Bruins quarterback Ethan Garbers has known sunny skies and calm breezes his whole life, having grown up in Newport Beach, California.
He said the coldest weather he’s ever played in was 50 degrees, and that number is sure to drop this season.
“It’s going to be good,” Scott said of the upcoming matchup with the Bruins. “Get ready for some Big Ten ball.”
Olympic sport impact
While the Big Ten’s conference expansion has made a seismic impact on the football world, smaller Olympic sports also have to deal with new competition and schedules. Unlike football, these sports play multiple games during the week and do not have bye weeks to separate long trips.

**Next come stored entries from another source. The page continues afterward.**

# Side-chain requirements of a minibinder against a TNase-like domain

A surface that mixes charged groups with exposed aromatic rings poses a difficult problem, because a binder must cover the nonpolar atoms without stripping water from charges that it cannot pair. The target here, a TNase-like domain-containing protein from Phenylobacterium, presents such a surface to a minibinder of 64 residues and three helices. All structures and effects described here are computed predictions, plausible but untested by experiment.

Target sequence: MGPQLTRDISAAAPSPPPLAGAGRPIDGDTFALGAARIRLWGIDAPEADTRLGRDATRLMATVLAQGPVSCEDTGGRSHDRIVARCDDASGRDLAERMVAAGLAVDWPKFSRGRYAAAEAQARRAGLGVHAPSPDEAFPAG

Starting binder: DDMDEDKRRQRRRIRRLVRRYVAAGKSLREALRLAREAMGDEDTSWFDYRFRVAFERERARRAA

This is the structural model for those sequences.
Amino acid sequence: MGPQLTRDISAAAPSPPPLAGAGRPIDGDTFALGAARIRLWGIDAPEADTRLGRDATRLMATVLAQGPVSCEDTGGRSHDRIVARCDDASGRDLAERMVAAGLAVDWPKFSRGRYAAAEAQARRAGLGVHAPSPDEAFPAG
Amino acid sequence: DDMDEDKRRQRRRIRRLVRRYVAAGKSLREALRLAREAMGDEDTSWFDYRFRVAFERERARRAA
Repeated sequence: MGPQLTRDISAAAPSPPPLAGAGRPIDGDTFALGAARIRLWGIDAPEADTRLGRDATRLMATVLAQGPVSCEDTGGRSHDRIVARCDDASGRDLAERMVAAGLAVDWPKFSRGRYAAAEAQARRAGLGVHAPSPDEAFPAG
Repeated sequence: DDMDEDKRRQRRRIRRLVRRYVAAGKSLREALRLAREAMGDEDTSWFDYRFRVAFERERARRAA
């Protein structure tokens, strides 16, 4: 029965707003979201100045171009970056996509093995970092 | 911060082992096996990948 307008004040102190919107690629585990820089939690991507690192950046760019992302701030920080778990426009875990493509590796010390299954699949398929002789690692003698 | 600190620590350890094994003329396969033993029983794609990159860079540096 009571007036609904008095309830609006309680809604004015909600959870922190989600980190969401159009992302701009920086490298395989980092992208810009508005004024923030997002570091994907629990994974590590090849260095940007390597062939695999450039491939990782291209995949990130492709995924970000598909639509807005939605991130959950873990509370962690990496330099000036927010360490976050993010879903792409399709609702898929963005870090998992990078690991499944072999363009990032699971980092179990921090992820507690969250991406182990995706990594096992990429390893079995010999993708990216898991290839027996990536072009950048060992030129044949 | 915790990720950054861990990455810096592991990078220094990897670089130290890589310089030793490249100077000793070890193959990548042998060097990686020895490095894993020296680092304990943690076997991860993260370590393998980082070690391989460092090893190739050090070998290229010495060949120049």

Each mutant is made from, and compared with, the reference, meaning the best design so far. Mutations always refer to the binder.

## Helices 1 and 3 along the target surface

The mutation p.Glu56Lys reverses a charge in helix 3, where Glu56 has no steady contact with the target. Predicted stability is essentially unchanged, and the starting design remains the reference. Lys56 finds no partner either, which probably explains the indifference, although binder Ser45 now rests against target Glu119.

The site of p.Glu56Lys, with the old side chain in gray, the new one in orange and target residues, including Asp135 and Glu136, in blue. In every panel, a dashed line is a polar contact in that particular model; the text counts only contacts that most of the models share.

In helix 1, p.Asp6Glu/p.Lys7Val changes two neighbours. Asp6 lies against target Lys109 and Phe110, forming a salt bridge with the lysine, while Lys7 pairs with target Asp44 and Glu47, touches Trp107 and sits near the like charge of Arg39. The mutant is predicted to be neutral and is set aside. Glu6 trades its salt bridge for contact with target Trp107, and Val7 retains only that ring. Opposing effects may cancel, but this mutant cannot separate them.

For Iowa women’s soccer head coach Dave Dilanni, his initial reaction to expansion was one of excitement. USC and UCLA have combined for two of the last five NCAA titles, and Dilanni said Washington and Oregon are hot spots for young talent in recruiting circles.
The Hawkeyes have recent history with the PAC-12 as well, having battled a then-nationally-ranked UCLA twice in the last five seasons.
Graduate student goalkeeper Macy Enneking was on hand for both of these contests and remembers the Bruins not just for their talent, but also their distinct style embodied by other teams on the West Coast.
“Midwest soccer is a lot more team-oriented, a lot more physical and gritty, whereas West Coast is a lot more of a direct play style,” she said. “I think they depend more on talent-based individuals. They’re very quick and fast up top, whereas I think Big Ten in particular focuses more on our defensive style of play and more build-up.”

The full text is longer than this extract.